[Data for this task — start]
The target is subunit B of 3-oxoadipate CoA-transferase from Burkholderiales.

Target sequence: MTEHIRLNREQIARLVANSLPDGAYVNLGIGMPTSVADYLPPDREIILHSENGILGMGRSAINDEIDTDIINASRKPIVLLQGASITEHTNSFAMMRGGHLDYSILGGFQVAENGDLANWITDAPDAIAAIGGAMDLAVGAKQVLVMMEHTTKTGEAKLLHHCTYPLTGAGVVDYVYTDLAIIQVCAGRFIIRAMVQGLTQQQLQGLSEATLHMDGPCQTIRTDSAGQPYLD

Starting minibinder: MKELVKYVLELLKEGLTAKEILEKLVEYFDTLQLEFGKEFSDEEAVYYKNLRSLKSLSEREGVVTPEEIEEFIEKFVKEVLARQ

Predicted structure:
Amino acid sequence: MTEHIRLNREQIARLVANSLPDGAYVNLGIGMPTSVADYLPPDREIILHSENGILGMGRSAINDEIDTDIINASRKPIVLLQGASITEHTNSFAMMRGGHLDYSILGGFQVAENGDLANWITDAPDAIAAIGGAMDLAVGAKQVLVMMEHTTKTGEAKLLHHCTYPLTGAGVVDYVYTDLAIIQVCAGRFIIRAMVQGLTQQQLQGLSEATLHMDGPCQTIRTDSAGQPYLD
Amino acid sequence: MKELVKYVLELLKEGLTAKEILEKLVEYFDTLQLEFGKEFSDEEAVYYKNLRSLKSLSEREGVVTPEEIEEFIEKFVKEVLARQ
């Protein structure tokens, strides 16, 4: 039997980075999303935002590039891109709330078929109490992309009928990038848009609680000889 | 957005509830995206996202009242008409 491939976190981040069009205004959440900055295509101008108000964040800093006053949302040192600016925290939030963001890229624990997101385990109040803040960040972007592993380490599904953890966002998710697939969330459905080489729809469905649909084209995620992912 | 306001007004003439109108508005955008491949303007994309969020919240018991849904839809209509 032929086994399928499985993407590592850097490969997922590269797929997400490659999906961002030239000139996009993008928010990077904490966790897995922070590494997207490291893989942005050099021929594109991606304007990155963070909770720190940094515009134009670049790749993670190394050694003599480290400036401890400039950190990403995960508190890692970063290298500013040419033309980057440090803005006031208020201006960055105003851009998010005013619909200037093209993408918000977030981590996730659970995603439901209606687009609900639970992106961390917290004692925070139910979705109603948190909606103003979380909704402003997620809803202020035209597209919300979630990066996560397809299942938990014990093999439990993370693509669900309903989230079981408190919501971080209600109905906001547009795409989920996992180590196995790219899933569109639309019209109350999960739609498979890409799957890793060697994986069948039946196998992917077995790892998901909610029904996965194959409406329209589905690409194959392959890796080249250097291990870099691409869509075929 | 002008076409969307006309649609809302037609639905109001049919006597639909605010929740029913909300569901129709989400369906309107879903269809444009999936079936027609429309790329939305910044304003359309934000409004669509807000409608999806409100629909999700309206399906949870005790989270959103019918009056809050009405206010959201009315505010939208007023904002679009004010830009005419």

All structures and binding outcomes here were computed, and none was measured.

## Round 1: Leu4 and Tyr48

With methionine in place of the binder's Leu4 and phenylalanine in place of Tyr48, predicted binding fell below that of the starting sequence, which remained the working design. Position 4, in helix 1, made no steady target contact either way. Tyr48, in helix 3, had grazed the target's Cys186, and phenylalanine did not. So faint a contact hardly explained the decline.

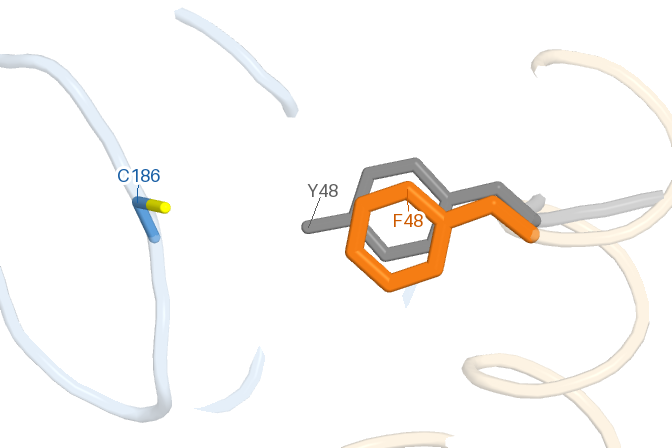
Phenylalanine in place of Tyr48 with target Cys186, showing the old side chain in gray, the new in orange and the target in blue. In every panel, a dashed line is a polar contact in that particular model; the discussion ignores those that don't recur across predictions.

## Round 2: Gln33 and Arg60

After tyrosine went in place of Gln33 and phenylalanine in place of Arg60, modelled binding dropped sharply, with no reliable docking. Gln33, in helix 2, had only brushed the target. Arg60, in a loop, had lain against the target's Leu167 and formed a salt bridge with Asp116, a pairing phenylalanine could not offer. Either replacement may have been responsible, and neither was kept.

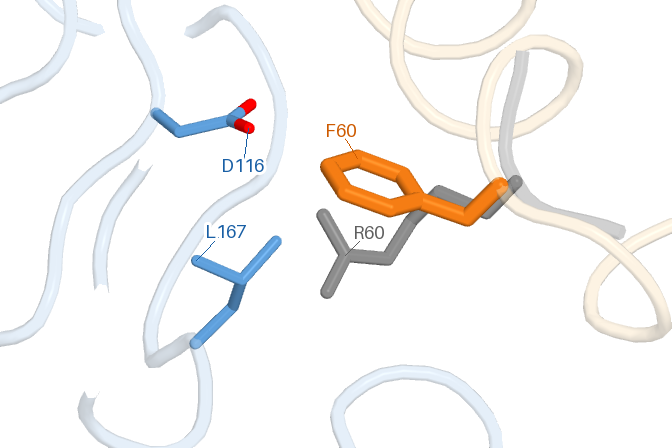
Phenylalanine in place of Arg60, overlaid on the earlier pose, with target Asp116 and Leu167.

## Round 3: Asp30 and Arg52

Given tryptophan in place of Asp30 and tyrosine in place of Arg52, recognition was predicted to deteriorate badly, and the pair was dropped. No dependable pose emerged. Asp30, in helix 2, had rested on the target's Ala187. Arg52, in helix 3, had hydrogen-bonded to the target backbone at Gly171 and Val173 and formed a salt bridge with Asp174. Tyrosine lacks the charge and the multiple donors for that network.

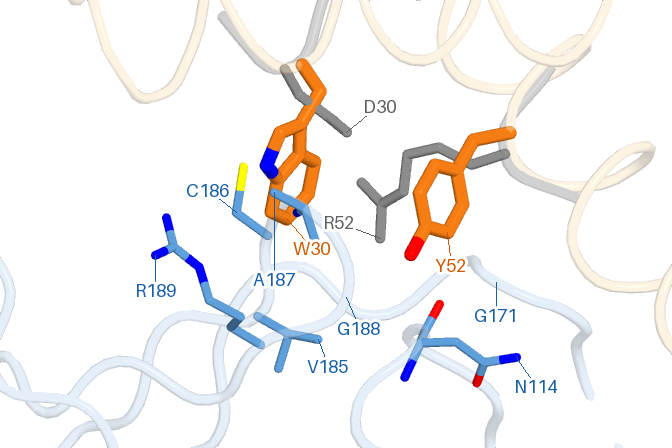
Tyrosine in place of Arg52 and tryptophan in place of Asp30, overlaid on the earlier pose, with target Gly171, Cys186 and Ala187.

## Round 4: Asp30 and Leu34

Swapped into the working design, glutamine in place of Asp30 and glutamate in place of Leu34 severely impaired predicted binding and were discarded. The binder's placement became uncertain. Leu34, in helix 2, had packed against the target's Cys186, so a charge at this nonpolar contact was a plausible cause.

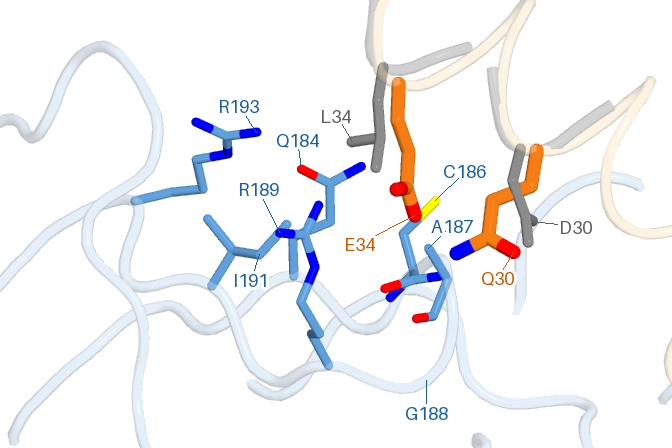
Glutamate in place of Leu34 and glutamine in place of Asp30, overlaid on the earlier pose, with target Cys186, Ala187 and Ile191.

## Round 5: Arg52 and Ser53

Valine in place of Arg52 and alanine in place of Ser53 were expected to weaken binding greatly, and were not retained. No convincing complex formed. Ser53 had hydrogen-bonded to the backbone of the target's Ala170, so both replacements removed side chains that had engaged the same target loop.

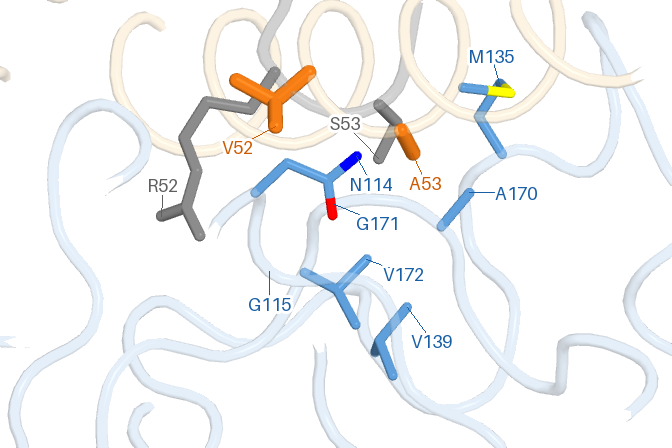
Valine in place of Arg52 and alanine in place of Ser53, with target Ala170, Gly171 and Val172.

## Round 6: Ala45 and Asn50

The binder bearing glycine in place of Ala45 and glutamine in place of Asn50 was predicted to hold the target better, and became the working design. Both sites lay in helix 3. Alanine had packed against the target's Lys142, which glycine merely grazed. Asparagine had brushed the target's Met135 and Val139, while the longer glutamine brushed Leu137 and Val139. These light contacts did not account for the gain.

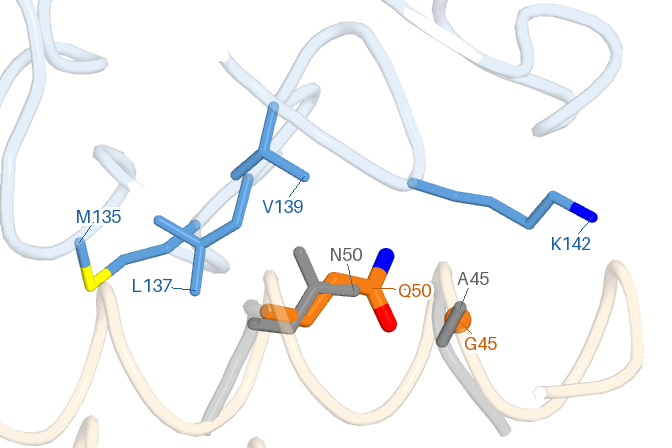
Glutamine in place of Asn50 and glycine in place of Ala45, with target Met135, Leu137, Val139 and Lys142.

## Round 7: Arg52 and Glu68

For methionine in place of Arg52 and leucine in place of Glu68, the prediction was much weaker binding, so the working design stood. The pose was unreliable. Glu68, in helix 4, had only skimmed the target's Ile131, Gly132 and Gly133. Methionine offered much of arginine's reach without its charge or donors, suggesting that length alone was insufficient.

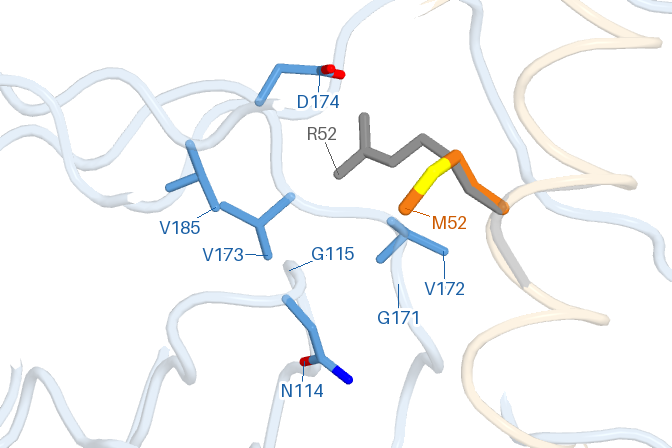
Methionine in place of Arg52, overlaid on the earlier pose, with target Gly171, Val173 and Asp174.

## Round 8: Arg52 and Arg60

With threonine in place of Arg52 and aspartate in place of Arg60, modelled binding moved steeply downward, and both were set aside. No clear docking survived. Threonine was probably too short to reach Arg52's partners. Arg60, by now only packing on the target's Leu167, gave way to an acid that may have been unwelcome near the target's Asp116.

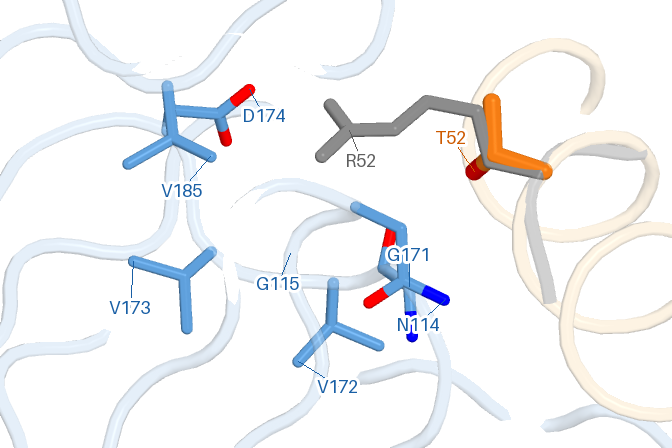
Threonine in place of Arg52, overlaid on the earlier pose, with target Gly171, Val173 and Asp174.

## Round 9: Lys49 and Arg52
[Data for this task — finish]
The answer is the run of lines above from the line containing "Phenylalanine in place of Arg60, overlaid" through the line containing "## Round 3: Asp30 and Arg52", copied exactly and alone.

Phenylalanine in place of Arg60, overlaid on the earlier pose, with target Asp116 and Leu167.

## Round 3: Asp30 and Arg52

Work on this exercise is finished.